“师傅一切安好,我与师傅分开了,便被此人捉住了。”仪琳愁眉苦脸的对令狐冲说着,而且神色古怪,身体也没有动,似是被人点了穴一样。
“不知田兄可否看在家师的份上,放了这位小师傅。”令狐冲看了看仪琳对田伯光说道。
“好说,既然你称呼我为田兄,我也不为难你,若你能在我手下撑过三十招,我便放了这位小娘子。”田伯光哈哈一笑朝令狐冲说道,说完还在仪琳脸上摸了一把。
仪琳被他一摸,杏目一瞪,羞的双颊通红。
“好,大丈夫说话可要算话。田兄,请吧。”令狐冲说完朝夜琅亦使了个眼色,意思是让他趁他们打斗的时候,让夜琅亦带仪琳走。

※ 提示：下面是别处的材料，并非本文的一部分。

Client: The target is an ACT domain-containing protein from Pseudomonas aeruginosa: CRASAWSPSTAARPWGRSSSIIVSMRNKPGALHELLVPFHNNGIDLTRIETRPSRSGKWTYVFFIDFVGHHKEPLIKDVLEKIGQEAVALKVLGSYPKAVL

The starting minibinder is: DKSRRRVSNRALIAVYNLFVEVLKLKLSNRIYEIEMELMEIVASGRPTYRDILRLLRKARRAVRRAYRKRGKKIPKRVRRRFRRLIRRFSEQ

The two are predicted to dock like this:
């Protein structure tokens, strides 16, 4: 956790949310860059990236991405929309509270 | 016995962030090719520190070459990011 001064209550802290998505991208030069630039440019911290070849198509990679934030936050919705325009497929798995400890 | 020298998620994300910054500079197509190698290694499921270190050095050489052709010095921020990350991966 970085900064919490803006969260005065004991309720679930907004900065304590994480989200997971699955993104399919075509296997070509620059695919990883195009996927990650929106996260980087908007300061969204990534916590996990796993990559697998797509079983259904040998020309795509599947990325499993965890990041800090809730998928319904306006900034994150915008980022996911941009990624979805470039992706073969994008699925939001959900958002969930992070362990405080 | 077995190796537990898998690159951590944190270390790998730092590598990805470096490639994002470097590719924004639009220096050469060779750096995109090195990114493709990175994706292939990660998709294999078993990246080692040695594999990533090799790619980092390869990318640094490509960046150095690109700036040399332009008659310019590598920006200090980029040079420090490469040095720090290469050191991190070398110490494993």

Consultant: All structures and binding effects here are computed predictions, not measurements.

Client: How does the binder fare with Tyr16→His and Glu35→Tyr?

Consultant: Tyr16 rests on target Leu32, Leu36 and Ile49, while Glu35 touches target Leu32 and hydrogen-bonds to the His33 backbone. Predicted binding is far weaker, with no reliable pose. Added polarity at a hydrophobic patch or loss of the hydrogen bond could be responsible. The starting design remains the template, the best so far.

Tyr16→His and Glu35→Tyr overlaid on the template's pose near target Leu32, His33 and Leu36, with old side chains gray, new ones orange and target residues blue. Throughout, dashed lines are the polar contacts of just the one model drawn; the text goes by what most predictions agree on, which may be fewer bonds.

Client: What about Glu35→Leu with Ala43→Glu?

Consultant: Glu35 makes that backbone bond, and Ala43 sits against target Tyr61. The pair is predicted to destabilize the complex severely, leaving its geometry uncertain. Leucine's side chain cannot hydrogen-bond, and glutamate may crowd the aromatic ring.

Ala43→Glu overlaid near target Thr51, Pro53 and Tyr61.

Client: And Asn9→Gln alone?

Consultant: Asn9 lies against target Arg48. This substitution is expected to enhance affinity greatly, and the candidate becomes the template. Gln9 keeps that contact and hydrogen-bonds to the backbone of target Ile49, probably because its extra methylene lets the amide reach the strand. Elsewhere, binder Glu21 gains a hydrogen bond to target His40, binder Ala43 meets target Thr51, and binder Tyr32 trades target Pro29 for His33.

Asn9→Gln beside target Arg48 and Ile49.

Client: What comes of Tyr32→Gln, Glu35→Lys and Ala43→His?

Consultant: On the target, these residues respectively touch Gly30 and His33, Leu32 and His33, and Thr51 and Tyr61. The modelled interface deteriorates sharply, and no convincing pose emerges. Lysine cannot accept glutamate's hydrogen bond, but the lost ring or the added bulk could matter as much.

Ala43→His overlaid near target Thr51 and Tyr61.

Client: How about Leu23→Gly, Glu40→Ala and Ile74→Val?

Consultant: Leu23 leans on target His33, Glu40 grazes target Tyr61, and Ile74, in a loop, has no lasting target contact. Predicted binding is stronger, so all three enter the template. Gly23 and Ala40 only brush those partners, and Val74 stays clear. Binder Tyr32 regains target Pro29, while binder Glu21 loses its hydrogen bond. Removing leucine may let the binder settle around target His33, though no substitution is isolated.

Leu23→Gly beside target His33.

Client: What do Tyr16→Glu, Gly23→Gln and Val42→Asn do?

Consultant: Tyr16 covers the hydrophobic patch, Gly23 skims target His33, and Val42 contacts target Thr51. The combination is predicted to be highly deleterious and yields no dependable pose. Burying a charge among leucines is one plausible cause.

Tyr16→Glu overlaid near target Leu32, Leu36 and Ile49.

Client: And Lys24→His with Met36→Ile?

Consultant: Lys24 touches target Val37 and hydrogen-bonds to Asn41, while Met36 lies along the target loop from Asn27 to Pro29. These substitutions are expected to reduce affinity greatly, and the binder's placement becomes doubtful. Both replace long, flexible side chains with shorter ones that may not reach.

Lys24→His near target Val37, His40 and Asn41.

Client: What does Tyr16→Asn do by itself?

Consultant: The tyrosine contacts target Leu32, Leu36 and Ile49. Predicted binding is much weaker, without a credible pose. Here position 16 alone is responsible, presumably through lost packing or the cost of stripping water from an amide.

“令狐冲,你怎能与此等邪魔外道称兄道弟,你师傅就是如此教你的吗?”正当令狐冲准备与田伯光比试的时候,旁边传来来了一句呵斥,令狐冲转身一看,朝那人施礼说道:“天松师叔。”
“哼,你竟跟此人称兄道弟,不知此人是江湖上有名的采花大盗吗"原来此人是泰山派的天松道人。

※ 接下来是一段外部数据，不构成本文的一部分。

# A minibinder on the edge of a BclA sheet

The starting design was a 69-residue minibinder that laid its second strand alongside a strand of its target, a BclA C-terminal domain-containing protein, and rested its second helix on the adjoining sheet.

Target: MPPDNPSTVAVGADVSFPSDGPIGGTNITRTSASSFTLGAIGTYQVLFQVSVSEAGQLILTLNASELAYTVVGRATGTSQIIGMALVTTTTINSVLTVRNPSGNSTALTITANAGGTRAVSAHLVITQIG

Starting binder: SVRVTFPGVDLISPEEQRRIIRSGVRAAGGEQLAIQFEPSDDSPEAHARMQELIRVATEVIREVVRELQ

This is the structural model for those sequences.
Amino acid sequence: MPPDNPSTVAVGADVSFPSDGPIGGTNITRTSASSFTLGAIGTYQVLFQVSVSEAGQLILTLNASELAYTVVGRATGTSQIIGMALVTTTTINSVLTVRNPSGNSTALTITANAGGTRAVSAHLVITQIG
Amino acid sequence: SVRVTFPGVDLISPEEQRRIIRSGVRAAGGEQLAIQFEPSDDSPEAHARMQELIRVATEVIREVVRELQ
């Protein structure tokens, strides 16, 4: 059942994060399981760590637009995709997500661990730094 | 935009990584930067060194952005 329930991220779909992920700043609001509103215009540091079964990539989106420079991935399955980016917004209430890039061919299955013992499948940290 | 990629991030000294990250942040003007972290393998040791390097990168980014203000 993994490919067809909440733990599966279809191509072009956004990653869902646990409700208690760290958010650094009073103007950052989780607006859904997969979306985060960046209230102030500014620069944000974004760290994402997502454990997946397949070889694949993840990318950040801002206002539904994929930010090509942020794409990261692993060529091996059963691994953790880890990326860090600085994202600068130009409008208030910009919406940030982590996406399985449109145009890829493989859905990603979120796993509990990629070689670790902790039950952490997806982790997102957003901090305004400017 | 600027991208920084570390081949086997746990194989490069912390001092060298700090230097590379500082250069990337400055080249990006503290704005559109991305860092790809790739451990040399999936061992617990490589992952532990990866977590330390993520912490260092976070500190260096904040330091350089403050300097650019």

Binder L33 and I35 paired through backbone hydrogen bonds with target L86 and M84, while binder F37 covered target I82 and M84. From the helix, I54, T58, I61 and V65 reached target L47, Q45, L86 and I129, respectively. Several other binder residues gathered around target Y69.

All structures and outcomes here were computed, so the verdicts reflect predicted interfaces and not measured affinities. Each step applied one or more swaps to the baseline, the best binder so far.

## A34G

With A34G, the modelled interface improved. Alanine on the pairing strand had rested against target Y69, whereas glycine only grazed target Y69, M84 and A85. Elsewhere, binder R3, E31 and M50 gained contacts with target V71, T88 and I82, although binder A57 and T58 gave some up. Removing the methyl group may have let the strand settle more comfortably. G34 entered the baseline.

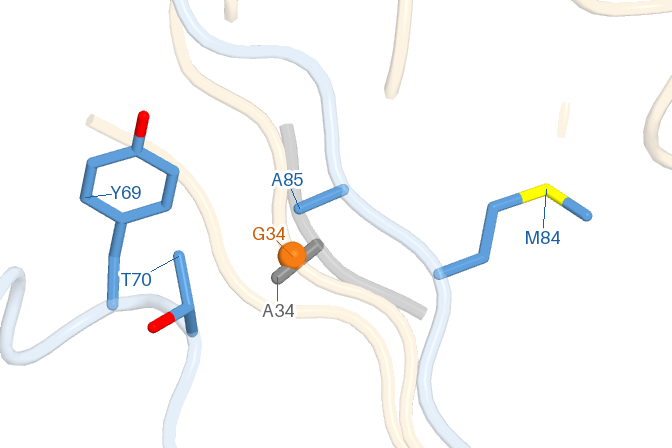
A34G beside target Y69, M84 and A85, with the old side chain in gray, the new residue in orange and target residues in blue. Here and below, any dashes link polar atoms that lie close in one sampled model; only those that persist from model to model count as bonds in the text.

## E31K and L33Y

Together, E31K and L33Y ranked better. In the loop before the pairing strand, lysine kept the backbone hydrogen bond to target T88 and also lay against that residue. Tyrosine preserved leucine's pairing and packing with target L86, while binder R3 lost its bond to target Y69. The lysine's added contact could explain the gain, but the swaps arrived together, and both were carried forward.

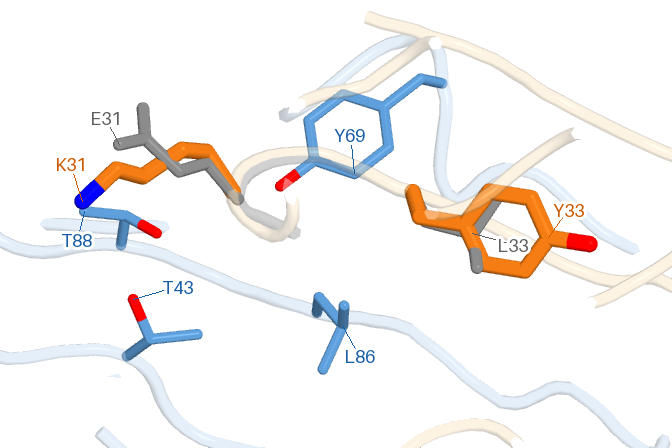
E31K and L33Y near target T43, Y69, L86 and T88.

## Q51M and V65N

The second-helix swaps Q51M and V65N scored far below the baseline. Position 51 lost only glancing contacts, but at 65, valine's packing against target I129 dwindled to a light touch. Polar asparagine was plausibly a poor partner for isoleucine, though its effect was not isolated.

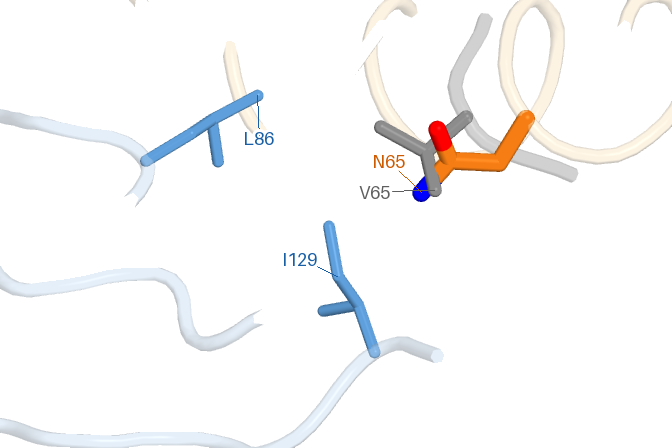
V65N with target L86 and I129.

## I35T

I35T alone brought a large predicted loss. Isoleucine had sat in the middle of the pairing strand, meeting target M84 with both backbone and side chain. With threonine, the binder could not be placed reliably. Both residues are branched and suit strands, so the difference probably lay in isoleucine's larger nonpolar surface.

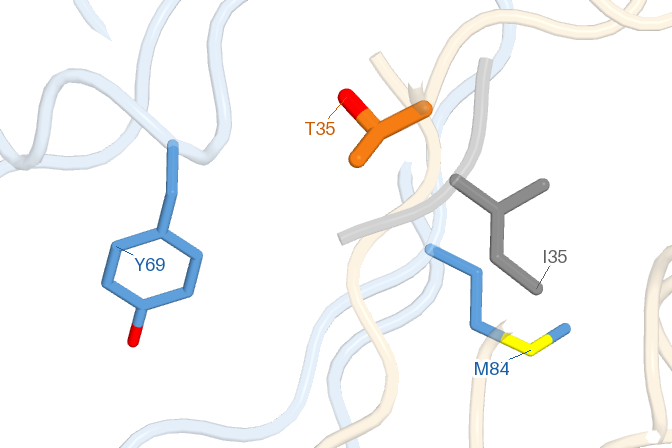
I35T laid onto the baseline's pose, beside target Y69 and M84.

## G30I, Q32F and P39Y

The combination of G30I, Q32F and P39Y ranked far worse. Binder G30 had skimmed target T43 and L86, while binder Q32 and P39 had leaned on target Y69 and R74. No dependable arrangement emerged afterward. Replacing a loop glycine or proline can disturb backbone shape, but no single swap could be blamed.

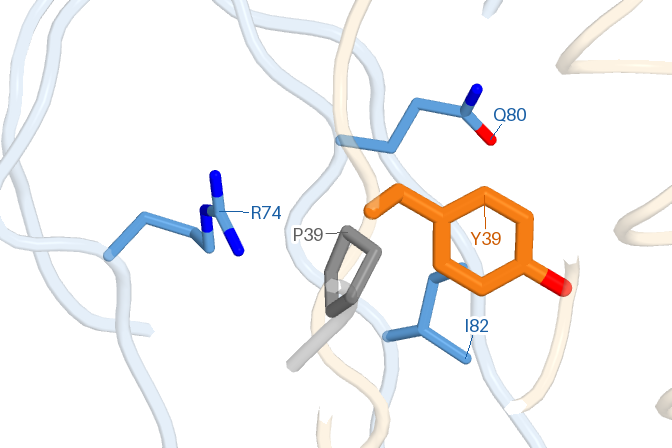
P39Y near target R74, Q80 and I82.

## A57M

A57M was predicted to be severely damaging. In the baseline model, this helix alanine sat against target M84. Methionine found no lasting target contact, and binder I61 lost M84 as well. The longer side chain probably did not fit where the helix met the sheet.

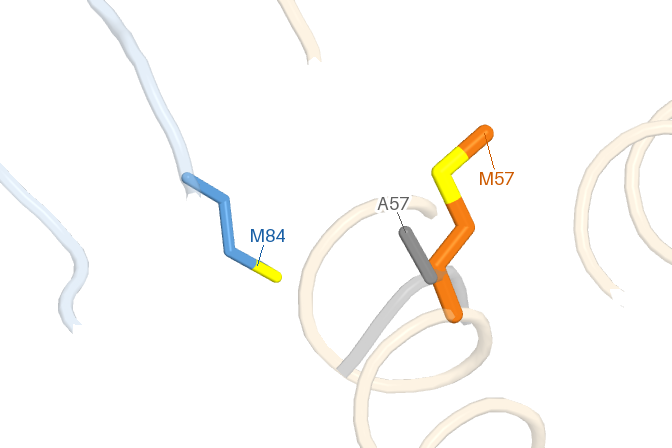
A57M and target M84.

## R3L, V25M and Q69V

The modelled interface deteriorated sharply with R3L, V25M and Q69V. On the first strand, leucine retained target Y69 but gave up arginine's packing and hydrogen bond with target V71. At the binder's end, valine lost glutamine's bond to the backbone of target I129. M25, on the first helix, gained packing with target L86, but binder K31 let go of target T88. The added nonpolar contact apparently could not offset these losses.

“原来是泰山派的天门道人,哼!我与令狐兄弟说话,那里轮到你来插嘴。”田伯光冷哼一声横眉冷对的看着天松道人。
“令狐冲,你竟是此等的不知自爱,我现在命你杀了此人。”天松道人听这田伯光跟令狐冲称兄道弟,勃然大怒的冲令狐冲说道。
“这位师叔,我华山派的人还轮不到你来管吧。”夜琅亦哼了一声,对天松道人说道,他最看不贯有些人自以为是。
“小夜子,这位是泰山派的师叔,不得无礼。”令狐冲拉了拉夜琅亦的手臂说道。
“哈哈,这位小兄弟说道不错,你这牛鼻子还是走吧,大爷今天碰见这两位少侠心情好,不想动粗。”田伯光哈哈一笑,对着天门道人戏谑的说道。
“你..好,你不动手,我来。”天松看着令狐冲丝毫没有要出手的意思,恼羞成怒的说着便拔剑指着田伯光“我今天就替武林除害。”说完便一剑朝田伯光刺去。
酒楼里的人一看有人决斗,便如鸟兽散一般,纷纷离开,生怕祸及自己的身上,但是还有有一桌的一名汉子,听着他们说的话,微微一笑,继续坐在原地喝酒。
“今天老子不想杀人。”说完身子一晃,手中已多了一柄单刀,刀影一闪便笑道:‘坐下,坐下,喝酒,喝酒!’单刀还入刀鞘。天松胸口已中了他一刀,鲜血直冒,而后就直挺挺的倒下了。
跟在天松后面的几名泰山弟子神色惶恐,赶忙上去探查,发现天松只是受重伤而已,便恶狠狠的盯着田伯光。